The shower still took some getting used to and he still wasn’t sure that he liked it. Back home in Tara the big cast-iron bathtub had been good enough.
When they walked out he felt that it was all too strange, too different to take in at once. The sun was too hot, the air too damp. The houses were all the wrong shape, the motorcars were too big-an
d drove on the wrong side of the road. His new home was a strange place. The pavement was too smooth. And water all around, no hills or trees. Just the flat, muddy-looking ocean and all the black metal things in the water on all sides. Why did it have to be like that? Why weren’t they on land? When they had arrived at the big airport they had changed to another plane, had flown across the state of Texas—that is what his father had called it—to get here, an apparently endless and empty place. Driven from the airport and parked the car.
“I don’t like it here.” He said it without thinking, softly to himself, but Paddy heard.
“It takes some getting used to.”
“Middle of the ocean!”
“Not quite.” Paddy pointed to the thin brown line on the distant horizon; it shimmered in the heat. “That’s the coast, just over there.”
“There ain’t no trees,” Brian said, looking around at this strange new environment.

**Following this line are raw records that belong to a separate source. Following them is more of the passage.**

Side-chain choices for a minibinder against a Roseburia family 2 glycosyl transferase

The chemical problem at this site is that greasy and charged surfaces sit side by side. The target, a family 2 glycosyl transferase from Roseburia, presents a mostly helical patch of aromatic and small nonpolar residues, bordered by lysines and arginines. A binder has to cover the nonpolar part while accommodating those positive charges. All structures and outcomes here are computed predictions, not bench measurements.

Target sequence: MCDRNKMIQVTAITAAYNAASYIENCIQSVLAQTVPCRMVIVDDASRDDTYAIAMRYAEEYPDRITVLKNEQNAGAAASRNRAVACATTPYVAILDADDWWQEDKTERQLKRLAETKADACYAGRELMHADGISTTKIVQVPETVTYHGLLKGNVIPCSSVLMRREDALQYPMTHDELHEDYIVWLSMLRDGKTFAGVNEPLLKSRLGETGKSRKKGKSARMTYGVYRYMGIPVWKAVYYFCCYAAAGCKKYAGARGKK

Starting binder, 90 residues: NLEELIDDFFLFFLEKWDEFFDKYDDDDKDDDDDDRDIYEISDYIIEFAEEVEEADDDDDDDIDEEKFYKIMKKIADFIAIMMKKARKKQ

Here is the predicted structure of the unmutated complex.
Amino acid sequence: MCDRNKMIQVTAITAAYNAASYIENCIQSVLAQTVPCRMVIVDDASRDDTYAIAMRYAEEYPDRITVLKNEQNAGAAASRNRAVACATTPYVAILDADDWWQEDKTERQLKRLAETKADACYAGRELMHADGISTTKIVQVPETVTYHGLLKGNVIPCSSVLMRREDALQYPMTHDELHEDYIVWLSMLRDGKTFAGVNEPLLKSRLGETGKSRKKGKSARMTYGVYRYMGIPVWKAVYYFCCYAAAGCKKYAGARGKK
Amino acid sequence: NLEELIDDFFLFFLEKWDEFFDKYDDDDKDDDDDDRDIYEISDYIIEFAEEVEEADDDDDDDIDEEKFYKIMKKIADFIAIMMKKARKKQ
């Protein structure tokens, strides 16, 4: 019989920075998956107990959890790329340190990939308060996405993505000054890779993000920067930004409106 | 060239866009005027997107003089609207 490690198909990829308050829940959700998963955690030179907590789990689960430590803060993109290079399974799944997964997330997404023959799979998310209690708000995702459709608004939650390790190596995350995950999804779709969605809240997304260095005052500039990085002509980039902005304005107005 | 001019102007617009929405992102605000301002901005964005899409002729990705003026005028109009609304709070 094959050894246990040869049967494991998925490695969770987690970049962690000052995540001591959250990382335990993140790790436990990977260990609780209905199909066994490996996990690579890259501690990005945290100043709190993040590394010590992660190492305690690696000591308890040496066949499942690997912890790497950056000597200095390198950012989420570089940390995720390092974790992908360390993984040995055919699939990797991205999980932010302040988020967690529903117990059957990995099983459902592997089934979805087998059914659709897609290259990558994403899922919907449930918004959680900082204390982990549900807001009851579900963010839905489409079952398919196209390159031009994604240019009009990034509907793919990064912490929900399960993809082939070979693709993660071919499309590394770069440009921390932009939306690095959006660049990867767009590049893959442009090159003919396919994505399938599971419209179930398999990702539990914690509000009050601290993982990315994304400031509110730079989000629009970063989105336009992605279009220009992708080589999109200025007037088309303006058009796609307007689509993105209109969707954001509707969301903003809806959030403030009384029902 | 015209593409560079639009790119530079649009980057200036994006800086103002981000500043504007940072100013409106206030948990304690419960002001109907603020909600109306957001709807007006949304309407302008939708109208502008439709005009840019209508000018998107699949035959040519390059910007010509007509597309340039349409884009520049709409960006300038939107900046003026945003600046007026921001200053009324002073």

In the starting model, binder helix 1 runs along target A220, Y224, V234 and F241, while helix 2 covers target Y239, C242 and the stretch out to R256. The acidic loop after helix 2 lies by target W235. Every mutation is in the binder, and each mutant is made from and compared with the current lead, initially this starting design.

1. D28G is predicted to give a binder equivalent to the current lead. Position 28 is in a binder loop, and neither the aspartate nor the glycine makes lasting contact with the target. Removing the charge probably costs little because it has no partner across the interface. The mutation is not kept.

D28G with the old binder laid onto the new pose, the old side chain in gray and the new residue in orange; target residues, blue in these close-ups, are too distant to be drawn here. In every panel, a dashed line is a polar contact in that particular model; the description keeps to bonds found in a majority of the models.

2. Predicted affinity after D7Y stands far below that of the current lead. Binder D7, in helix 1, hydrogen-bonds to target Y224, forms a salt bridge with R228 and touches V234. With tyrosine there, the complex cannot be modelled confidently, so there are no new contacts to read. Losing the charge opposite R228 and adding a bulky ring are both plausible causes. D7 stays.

“There are trees right in front of the shopping center,” his father said.
Brian dismissed them. “Not real trees, not growing in barrels like that. It’s not right. Why isn’t this place properly on the land?”
They had walked the length of the metal campus and the adjoining housing area. Stopped now to rest on a shaded bench overlooking the sea. Paddy slowly filled his pipe and lit it before he spoke.